Eine Sprecherin des Nationalen Sicherheitsrates der USA erklärte am Mittwoch, dass die Geheimdienste die Echtheit des Videos bestätigt hätten. Die Pressestelle des Weißen Hauses teilte am selben Tag mit, Präsident Barack Obama habe die Entsendung von 350 weiteren Militärs nach Irak angeordnet. Damit wären mehr als 1000 US-Soldaten in Irak stationiert, davon 300 Militärberater der irakischen Armee.
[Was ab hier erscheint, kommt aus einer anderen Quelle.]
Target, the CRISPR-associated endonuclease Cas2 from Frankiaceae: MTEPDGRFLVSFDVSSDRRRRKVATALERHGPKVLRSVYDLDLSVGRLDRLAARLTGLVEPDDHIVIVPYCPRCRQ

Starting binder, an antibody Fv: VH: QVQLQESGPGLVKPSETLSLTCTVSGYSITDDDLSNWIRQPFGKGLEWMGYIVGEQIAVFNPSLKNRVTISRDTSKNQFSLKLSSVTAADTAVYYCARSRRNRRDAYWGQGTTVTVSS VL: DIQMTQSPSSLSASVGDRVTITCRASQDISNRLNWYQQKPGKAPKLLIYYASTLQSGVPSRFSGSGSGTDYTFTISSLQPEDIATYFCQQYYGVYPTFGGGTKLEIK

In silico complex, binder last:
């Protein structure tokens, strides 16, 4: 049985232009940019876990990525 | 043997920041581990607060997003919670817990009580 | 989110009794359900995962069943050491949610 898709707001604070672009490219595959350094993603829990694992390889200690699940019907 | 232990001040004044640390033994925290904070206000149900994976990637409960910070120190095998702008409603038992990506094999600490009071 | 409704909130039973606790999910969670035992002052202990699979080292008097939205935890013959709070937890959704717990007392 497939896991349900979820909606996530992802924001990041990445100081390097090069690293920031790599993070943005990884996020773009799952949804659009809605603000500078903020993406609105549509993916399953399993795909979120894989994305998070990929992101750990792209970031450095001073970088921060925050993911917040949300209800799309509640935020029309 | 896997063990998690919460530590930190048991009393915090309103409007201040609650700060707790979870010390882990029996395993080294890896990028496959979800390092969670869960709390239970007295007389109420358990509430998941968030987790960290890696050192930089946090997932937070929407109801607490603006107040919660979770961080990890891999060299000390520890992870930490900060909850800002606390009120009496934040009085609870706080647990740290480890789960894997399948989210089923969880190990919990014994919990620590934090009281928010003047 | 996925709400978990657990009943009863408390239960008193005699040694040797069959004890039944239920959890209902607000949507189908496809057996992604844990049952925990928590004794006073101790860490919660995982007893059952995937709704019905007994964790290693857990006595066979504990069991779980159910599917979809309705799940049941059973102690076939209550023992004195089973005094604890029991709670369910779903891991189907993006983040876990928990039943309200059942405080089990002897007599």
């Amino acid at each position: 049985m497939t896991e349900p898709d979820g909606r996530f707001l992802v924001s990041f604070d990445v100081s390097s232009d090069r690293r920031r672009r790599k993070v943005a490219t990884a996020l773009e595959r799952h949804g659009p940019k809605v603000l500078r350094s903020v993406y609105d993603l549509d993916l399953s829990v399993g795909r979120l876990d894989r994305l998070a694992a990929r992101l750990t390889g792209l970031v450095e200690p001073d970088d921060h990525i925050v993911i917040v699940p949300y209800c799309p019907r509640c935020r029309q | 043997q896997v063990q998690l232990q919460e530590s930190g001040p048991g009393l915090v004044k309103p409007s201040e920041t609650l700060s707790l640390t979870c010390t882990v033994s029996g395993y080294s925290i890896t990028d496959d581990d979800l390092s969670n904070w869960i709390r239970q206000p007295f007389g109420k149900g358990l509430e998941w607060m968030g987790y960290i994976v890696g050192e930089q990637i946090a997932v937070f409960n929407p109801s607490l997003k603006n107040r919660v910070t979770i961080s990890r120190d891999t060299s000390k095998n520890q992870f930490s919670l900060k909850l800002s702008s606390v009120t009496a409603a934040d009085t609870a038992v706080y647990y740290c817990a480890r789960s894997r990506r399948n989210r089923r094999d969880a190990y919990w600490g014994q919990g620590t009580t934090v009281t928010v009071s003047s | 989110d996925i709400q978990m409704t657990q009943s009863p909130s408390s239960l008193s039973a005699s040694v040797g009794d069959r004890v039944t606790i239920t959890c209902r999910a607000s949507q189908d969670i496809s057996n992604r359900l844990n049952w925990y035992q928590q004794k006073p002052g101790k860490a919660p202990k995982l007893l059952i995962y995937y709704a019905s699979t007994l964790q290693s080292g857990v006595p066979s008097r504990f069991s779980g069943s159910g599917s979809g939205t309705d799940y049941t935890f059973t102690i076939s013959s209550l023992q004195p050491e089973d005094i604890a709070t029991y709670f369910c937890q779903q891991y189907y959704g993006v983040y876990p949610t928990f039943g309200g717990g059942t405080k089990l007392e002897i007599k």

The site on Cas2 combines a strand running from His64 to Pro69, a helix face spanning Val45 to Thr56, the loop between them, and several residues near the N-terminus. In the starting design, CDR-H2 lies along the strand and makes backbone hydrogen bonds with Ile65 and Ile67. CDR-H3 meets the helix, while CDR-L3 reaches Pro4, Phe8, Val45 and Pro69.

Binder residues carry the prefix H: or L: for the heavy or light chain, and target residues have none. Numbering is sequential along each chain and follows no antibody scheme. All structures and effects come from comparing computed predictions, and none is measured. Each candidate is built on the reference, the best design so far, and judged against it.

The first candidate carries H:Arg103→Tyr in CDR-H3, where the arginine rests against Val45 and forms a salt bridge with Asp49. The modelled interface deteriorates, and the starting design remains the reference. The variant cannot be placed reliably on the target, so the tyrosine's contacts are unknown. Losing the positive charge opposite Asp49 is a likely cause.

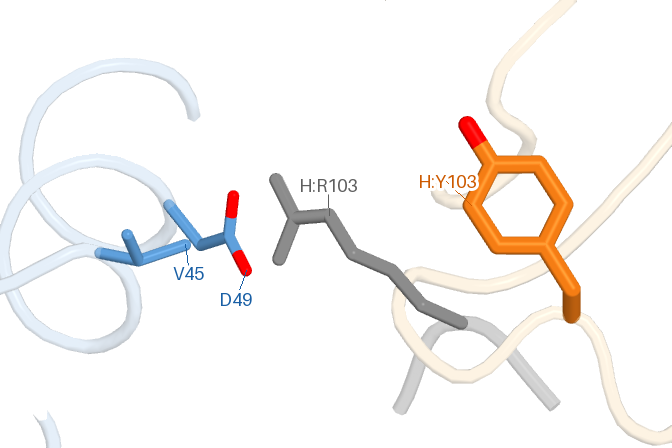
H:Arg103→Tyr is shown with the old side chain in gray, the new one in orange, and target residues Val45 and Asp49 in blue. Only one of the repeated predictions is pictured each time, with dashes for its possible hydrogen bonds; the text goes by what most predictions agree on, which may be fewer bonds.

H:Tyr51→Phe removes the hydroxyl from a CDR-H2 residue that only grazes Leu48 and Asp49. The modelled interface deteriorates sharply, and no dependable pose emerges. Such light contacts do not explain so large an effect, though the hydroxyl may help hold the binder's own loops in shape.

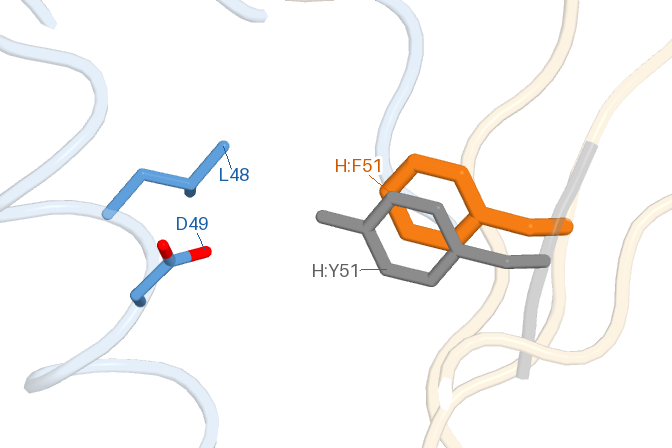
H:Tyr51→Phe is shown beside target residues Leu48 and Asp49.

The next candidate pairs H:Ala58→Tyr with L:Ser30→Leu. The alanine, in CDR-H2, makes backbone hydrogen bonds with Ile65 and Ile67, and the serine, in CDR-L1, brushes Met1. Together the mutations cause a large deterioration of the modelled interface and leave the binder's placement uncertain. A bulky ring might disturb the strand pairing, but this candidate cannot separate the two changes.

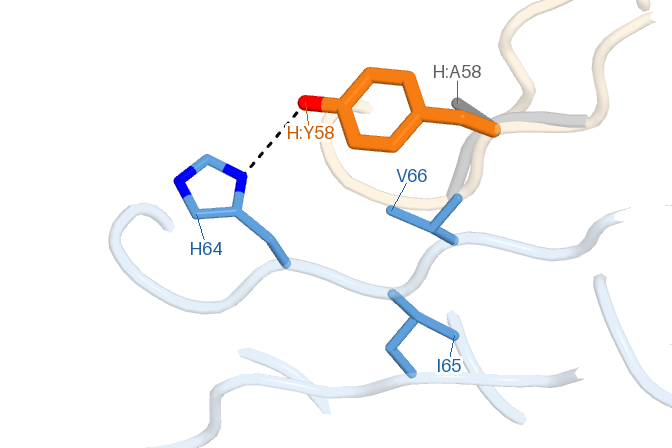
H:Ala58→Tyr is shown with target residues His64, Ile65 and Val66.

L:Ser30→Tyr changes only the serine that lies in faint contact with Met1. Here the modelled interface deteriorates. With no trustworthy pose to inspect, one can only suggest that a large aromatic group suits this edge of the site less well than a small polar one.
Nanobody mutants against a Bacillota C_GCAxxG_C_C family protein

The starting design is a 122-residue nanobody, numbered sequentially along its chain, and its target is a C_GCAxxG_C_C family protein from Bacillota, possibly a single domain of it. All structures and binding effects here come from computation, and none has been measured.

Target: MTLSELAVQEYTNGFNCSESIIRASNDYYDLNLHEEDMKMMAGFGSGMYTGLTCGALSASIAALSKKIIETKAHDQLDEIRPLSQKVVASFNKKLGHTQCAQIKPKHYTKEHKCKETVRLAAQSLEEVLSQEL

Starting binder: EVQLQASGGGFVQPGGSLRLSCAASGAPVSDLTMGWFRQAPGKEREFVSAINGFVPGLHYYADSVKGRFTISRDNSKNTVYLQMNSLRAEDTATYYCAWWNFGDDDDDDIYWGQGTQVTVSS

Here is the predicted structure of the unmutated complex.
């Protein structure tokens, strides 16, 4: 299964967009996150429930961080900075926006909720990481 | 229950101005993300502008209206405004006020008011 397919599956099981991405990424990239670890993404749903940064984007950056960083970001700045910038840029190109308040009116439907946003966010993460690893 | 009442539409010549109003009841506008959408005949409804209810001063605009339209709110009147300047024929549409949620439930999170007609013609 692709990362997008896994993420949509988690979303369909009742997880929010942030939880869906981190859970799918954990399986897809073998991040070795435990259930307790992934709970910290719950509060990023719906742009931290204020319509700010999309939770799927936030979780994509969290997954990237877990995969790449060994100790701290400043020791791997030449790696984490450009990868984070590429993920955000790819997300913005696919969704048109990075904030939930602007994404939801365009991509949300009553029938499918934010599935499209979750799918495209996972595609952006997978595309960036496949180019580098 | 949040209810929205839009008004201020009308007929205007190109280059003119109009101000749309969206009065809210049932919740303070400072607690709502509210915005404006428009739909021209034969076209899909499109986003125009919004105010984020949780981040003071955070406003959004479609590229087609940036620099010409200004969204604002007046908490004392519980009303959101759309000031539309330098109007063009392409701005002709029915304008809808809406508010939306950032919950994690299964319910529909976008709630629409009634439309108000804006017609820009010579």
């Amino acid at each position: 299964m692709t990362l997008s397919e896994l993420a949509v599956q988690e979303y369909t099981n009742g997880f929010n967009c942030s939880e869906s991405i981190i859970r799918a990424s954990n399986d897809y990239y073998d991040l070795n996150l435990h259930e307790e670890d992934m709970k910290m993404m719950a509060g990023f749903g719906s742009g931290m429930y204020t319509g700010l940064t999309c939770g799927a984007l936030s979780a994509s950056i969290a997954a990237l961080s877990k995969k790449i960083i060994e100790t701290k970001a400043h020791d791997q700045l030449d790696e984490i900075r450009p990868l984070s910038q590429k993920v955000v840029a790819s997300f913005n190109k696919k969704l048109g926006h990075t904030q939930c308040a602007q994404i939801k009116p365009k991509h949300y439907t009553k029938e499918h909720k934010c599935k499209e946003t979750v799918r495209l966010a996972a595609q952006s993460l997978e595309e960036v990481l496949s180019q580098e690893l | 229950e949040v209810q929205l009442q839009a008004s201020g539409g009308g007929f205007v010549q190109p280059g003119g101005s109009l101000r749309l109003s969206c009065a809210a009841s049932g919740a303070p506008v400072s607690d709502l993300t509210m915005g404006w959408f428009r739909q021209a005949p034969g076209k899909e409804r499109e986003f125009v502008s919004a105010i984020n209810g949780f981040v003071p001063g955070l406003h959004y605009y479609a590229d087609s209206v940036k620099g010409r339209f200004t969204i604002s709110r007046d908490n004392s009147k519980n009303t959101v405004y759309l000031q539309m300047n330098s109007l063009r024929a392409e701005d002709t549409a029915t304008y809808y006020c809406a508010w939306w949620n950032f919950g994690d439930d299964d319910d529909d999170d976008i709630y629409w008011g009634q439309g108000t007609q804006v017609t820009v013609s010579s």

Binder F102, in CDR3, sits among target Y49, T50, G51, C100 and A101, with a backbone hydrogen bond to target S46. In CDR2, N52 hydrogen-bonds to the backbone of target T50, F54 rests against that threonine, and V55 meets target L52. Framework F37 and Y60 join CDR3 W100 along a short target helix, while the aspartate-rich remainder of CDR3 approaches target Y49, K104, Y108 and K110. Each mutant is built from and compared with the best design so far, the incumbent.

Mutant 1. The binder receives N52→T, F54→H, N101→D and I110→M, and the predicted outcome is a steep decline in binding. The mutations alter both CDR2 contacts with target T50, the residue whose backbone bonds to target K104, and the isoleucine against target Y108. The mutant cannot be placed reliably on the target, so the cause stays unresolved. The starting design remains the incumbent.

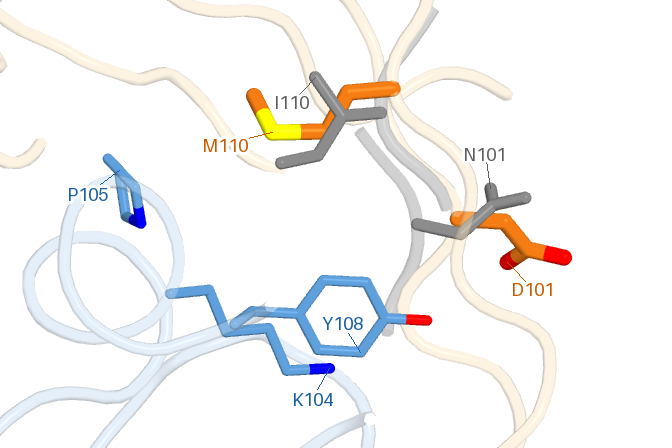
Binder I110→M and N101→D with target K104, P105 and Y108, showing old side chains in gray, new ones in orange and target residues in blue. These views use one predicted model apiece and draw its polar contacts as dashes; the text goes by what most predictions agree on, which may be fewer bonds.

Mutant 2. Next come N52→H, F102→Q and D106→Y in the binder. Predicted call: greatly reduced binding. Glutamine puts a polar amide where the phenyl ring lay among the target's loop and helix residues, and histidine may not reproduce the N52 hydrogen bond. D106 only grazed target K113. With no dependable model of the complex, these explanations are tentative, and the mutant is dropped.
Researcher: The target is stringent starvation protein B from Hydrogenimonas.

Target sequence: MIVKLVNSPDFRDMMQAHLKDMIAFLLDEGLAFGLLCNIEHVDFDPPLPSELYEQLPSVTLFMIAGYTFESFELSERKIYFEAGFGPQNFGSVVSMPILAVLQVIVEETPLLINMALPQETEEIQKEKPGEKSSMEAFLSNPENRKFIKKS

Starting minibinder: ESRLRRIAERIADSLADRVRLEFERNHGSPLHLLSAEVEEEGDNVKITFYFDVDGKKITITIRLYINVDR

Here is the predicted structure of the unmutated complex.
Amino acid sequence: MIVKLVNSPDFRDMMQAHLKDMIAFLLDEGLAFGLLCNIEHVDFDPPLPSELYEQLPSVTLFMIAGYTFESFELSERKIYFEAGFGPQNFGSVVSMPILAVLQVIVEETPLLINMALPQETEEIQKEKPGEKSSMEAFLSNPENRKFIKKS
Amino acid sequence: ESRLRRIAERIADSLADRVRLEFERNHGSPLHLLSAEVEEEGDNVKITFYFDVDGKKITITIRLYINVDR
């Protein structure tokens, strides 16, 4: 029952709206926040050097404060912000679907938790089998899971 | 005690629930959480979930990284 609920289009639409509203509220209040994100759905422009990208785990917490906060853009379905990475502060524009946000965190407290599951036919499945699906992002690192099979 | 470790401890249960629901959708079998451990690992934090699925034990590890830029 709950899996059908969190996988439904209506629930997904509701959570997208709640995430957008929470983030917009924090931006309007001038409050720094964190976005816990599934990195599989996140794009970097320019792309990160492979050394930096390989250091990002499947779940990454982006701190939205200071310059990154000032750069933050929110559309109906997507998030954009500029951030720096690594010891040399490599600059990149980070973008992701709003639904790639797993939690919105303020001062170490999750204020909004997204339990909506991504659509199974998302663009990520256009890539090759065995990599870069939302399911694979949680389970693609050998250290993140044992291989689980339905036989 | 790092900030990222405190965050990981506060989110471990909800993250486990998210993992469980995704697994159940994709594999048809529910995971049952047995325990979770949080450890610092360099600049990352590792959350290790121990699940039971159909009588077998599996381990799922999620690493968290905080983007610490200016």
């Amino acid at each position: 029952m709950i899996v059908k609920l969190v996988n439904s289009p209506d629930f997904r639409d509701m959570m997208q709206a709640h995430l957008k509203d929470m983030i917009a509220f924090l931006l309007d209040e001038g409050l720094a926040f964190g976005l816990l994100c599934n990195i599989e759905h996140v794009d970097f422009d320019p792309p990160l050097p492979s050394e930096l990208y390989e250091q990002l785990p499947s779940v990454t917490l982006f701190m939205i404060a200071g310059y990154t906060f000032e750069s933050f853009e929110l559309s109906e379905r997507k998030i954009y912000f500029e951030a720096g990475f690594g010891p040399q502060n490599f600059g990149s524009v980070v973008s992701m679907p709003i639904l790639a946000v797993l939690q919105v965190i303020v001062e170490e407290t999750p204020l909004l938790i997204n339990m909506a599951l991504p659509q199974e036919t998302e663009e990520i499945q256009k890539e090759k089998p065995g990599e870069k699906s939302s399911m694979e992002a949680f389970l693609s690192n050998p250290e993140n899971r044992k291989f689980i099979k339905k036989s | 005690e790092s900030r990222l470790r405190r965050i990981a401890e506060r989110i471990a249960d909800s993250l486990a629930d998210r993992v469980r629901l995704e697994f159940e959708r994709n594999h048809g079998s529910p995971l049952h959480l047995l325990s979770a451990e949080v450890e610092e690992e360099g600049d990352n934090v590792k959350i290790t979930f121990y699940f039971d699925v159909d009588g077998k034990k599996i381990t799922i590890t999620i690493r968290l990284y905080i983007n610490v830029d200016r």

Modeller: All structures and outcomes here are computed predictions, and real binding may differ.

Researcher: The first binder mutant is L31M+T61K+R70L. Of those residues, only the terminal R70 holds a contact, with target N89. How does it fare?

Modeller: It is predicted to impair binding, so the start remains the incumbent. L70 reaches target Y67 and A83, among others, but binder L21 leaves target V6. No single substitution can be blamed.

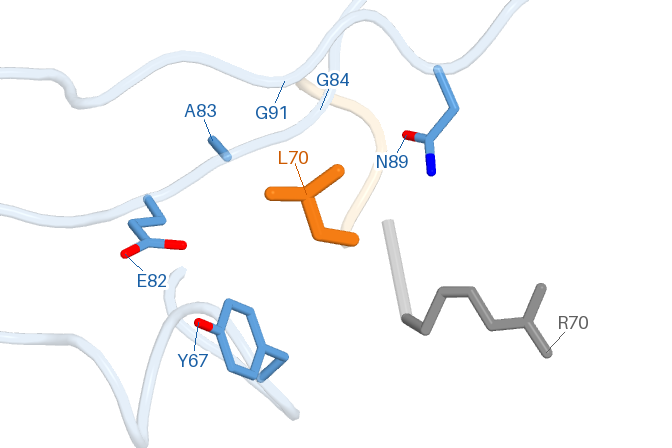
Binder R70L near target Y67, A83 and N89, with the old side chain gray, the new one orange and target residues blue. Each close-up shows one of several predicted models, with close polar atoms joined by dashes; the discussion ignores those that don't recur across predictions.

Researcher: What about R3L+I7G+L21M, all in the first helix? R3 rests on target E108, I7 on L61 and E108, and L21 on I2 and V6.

Unbestätigten Berichten zufolge sollen sich mindestens fünf US-Bürger und insgesamt bis zu 40 aus dem westlichen Ausland stammende Personen in der Geiselhaft des »Islamischen Staates« befinden. Um deren Aufenthaltsorte ausfindig zu machen, hatte Obama nach der Ermordung des Reporters James Foley vor zwei Wochen die Luftraumüberwachung über dem Osten Syriens angeordnet. Eine Befreiungsaktion durch US-Spezialkräfte war Anfang Juli fehlgeschlagen.

Weltweit wurde der erneute Mord an einem Journalisten durch die Dschihadisten verurteilt. Die Organisation Reporter ohne Grenzen bezeichnete den »zur Schau gestellten Mord« als »abscheuliches Kriegsverbrechen«, das bestraft werden müsse. UN-Generalsekretär Ban Ki-Moon äußerte sich »entsetzt über die Berichte aus Irak über die brutale Ermordung von Zivilisten durch den ›Islamischen Staat‹, einschließlich der gestern berichteten Enthauptung eines weiteren Journalisten«. Er bezog sich dabei auf einen Bericht von Amnesty International, in dem über massive Verbrechen der Kampfgruppe gegen Zivilisten und Andersgläubige berichtet und von einem »Völkermord« gesprochen worden war.

Kurdische Frauenorganisationen weisen auf die Angriffe der islamistischen Milizen gegen Frauen hin. Meral Cicek von der Organisation für die Angelegenheiten von Frauen im nordirakischen Erbil appellierte an muslimische Frauen, sich gegen die Angriffe zu engagieren, denn sie würden »im Namen des Islam« verübt. Die Frauenbegegnungsstätte UTAMARA wies auf Plakate in Mossul hin, auf denen die Bevölkerung aufgefordert werde, »ihre unverheirateten Mädchen zu bringen, so dass sie ihre sexuelle Pflicht im Heiligen Krieg für die kämpfenden Brüder in der Stadt erfüllen«. Wer sich weigere, werde »die Macht der Scharia zu spüren bekommen.« Das Flüchtlingshilfswerk UNHCR berichtete, dass Frauen auf Sklavenmärkten verkauft würden. Bei einer Sitzung des UNO-Menschenrechtsrates hieß es, dass mindestens 2750 Frauen vom »Islamischen Staat« entführt und versklavt worden seien.